Records excerpted from a collection:
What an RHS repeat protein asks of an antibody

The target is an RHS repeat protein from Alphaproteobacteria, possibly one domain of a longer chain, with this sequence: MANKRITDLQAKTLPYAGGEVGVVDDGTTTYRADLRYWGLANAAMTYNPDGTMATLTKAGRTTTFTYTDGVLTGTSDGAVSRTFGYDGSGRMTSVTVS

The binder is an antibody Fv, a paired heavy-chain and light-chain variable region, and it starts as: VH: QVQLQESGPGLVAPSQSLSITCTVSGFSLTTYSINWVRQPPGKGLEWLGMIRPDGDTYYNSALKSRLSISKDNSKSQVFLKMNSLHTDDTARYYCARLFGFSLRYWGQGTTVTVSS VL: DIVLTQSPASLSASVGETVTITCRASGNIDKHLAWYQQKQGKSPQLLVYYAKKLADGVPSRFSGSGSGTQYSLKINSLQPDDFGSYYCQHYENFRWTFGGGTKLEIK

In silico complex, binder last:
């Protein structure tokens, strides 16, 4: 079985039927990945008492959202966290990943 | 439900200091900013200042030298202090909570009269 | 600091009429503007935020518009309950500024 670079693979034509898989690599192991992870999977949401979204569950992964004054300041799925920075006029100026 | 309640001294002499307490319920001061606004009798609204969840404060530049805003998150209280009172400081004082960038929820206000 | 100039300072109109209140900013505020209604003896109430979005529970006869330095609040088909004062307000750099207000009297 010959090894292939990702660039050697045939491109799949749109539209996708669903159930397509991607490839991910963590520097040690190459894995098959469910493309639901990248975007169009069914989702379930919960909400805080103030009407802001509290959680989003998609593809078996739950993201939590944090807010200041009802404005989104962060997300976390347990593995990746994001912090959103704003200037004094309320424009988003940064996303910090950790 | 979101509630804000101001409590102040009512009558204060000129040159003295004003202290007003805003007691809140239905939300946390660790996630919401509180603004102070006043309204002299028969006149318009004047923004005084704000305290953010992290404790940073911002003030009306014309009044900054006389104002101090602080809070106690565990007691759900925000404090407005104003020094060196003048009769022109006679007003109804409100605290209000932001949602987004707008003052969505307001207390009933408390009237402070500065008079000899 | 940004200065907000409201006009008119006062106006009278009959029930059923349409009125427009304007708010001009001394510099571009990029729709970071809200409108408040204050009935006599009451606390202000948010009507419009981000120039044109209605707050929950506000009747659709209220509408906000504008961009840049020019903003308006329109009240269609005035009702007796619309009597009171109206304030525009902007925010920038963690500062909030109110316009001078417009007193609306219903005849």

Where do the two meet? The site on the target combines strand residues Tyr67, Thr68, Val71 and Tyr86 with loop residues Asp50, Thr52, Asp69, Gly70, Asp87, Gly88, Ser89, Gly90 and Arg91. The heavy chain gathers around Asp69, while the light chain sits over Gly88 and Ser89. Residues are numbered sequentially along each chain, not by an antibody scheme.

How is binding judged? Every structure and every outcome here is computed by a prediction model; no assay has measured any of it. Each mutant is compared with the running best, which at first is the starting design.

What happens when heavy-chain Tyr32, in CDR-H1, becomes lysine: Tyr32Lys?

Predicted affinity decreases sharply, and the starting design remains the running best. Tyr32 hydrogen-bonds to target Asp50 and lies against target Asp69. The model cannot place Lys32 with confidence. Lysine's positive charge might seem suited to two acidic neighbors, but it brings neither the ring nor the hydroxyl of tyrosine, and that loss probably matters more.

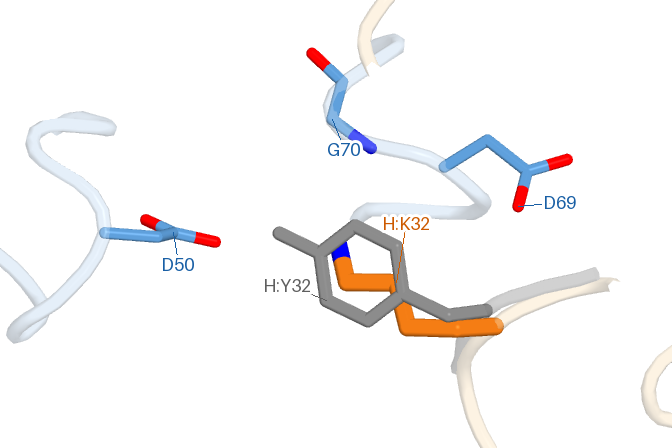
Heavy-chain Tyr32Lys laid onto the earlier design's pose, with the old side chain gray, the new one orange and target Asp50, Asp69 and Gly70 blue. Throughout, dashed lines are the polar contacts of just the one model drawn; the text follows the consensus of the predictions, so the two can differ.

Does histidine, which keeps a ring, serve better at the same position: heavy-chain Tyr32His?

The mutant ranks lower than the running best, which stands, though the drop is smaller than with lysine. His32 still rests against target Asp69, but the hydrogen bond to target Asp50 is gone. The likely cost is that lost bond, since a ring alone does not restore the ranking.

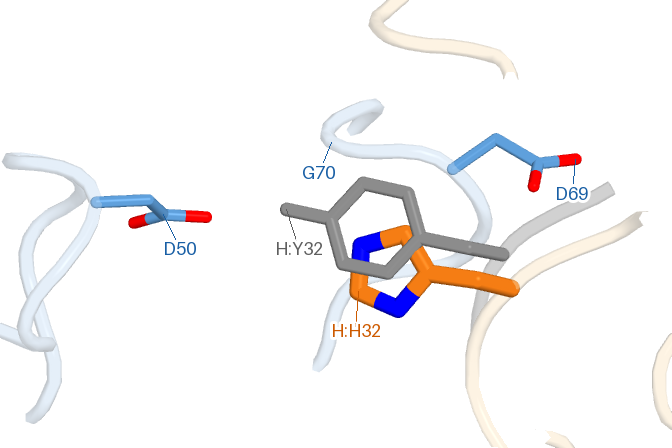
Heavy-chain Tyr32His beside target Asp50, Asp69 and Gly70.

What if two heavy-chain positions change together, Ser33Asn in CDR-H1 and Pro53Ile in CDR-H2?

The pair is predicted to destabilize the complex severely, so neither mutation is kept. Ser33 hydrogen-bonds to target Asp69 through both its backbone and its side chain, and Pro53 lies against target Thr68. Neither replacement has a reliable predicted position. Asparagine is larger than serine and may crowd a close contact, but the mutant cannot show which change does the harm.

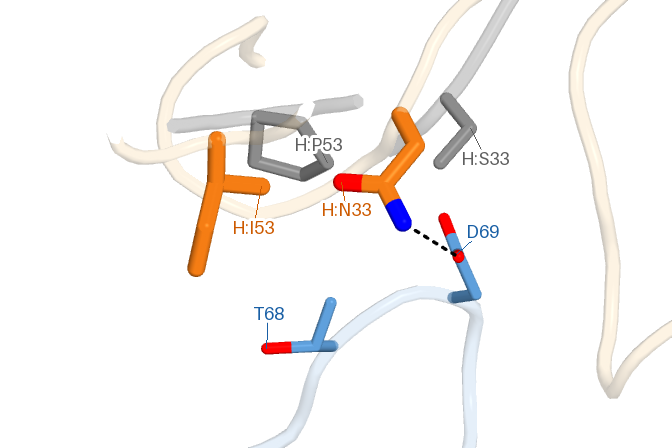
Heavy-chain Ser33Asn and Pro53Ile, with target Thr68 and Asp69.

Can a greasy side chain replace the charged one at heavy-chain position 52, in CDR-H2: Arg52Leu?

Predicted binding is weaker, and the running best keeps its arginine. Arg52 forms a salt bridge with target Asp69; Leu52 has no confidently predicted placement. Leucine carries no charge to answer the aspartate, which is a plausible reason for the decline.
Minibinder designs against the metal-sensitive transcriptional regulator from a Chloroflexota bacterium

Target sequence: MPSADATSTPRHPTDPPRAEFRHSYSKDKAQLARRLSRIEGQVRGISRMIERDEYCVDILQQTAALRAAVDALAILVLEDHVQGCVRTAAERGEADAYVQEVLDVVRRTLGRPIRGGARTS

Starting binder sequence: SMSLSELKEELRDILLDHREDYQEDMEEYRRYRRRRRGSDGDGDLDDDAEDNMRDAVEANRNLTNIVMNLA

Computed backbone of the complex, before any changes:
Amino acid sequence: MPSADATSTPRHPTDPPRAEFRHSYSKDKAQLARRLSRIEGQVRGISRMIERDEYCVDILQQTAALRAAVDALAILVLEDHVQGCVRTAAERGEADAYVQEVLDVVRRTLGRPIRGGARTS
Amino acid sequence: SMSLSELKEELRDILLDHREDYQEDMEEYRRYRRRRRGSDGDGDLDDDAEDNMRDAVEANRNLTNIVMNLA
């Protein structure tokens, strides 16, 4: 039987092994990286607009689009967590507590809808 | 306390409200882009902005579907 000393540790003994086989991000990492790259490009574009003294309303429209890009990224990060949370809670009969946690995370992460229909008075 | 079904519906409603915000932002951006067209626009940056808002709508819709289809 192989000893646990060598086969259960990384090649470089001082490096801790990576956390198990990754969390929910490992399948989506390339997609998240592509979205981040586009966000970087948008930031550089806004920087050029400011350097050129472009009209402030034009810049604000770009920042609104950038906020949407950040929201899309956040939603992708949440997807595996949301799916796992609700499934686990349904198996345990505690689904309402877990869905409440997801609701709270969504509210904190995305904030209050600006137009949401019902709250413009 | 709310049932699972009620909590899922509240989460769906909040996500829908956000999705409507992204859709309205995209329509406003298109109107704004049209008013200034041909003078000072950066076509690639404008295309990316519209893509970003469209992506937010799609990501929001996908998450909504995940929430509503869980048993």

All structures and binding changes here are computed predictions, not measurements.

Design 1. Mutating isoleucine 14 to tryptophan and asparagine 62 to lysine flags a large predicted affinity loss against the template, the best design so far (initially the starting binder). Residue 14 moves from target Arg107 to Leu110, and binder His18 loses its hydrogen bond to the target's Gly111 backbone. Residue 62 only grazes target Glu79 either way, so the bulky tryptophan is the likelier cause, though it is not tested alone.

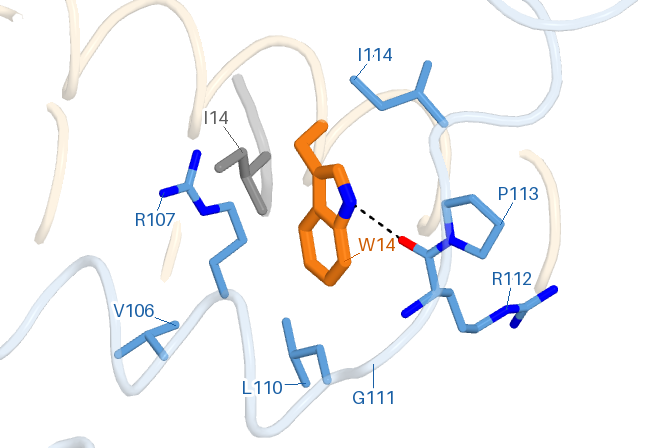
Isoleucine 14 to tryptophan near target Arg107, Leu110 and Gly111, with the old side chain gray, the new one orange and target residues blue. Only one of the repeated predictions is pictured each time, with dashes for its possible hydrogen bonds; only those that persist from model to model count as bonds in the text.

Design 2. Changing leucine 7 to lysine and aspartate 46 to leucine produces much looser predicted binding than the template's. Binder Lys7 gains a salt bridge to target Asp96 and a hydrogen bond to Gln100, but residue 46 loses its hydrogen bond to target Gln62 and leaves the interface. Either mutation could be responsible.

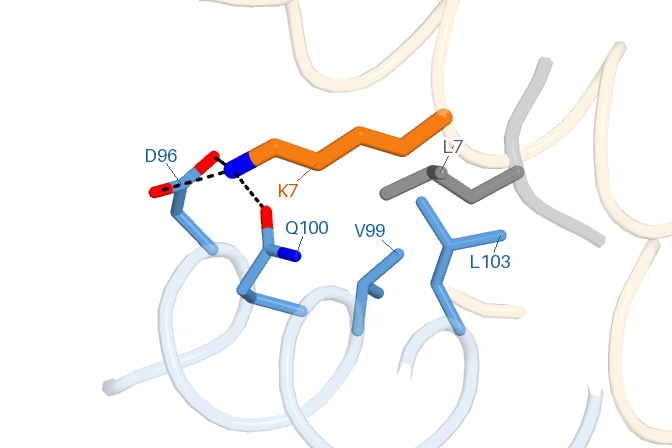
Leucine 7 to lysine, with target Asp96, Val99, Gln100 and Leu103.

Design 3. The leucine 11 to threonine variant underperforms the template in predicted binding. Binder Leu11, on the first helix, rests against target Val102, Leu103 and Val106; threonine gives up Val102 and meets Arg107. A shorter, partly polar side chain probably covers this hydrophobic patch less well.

Exercise description:
Copy out every line of the data that includes the word "MPSADATSTPRHPTDPPRAEFRHSYSKDKAQLARRLSRIEGQVRGISRMIERDEYCVDILQQTAALRAAVDALAILVLEDHVQGCVRTAAERGEADAYVQEVLDVVRRTLGRPIRGGARTS".

Output below:
Target sequence: MPSADATSTPRHPTDPPRAEFRHSYSKDKAQLARRLSRIEGQVRGISRMIERDEYCVDILQQTAALRAAVDALAILVLEDHVQGCVRTAAERGEADAYVQEVLDVVRRTLGRPIRGGARTS
Amino acid sequence: MPSADATSTPRHPTDPPRAEFRHSYSKDKAQLARRLSRIEGQVRGISRMIERDEYCVDILQQTAALRAAVDALAILVLEDHVQGCVRTAAERGEADAYVQEVLDVVRRTLGRPIRGGARTS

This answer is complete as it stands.